Insight: get feedback from others on your strengths and limitations; and feedforward on what you could do differently to be more successful - specifically ask how they would know you had successfully made that change.
Readiness: develop habits of self-reflection and self-observation such as journaling, visual landscaping, and inner dialogue. Develop your awareness of your thoughts, intuitions and feelings so that they become a resource to you, rather than controlling you.
Authentic Vision: reflect on the trajectory of your life to date. Is the life that is unfolding for you the life you want? If not, then imagine the future you want by seeing, hearing and feeling what it would be like to be there.
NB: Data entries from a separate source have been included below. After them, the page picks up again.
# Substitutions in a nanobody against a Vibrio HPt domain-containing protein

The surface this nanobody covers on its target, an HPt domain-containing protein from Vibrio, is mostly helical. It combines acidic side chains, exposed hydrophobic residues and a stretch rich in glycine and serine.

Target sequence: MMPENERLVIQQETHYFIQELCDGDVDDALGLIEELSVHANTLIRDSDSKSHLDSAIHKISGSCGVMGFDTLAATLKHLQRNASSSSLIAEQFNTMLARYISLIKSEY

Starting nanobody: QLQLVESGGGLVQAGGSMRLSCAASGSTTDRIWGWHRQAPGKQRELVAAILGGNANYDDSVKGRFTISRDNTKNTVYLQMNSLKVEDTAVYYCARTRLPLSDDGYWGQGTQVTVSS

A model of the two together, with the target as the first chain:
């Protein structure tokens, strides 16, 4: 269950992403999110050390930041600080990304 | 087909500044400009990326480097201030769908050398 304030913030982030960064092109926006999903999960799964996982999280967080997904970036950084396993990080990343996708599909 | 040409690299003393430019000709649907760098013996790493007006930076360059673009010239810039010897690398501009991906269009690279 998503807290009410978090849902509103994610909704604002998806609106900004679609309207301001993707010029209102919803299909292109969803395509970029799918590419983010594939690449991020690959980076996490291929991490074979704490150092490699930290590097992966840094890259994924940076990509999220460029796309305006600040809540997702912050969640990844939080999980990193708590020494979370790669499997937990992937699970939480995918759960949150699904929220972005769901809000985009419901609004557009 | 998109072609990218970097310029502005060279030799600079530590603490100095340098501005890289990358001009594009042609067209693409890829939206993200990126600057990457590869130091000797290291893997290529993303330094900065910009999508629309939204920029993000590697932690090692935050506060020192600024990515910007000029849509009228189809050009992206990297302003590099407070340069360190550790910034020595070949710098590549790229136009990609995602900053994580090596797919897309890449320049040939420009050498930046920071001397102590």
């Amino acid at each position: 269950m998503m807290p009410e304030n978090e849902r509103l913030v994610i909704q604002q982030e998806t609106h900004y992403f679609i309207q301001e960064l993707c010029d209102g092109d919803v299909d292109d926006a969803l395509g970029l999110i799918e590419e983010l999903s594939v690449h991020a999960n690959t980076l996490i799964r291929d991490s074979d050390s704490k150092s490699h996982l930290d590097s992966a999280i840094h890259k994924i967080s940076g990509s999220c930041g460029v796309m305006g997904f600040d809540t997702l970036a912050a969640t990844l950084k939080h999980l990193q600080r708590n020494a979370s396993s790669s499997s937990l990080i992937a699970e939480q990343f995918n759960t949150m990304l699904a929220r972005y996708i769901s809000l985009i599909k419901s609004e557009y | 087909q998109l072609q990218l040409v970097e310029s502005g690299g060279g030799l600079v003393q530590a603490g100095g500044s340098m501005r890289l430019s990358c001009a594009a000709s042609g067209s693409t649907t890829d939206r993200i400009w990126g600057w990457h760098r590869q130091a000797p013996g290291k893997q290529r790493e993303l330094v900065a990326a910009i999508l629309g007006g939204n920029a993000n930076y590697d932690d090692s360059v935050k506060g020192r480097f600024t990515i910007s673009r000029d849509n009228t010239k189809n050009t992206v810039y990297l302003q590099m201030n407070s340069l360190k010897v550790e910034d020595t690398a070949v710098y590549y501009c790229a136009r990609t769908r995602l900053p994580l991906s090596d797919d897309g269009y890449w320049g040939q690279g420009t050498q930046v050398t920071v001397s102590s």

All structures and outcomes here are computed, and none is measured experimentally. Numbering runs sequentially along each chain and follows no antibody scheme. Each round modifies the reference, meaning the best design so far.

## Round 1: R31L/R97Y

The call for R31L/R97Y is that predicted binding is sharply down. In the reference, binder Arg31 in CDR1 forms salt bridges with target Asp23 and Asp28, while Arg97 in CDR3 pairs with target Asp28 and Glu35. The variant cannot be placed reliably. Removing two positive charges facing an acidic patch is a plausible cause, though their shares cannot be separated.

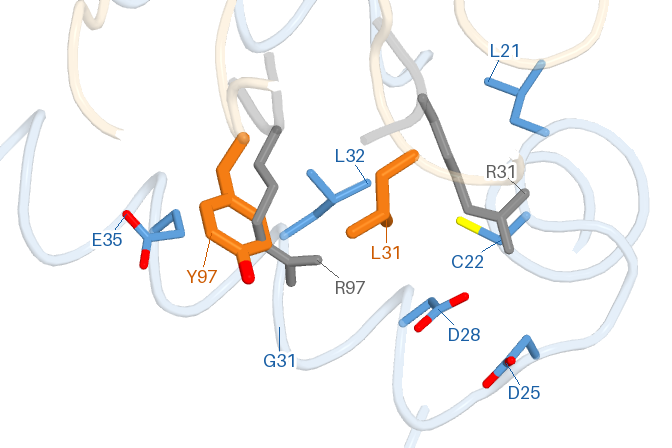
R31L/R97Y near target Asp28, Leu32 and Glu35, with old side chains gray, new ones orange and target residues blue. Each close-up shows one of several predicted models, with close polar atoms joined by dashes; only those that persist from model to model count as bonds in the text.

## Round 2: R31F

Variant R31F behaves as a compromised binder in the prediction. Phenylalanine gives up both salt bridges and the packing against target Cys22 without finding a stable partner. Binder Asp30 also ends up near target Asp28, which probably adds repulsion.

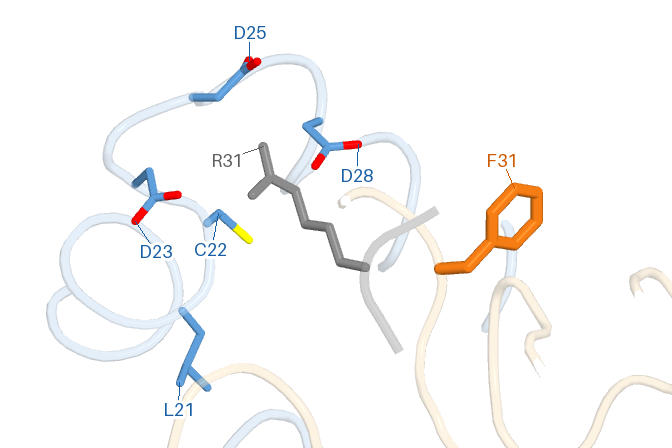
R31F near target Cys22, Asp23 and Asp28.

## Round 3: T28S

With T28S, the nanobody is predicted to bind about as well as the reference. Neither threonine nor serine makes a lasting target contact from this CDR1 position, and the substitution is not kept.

Skilfull Action: Is what you spend your time on bringing your vision into being and allowing you to lead a purposeful life? What are the skills, qualities and capacities you need to develop to "be yourself with skill"?
Further Reading
This page is based on an article I co-wrote with Diane Newell entitled "A Model of Coaching for Renewal" for the January 2008 edition of The International Journal of Mentoring and Coaching.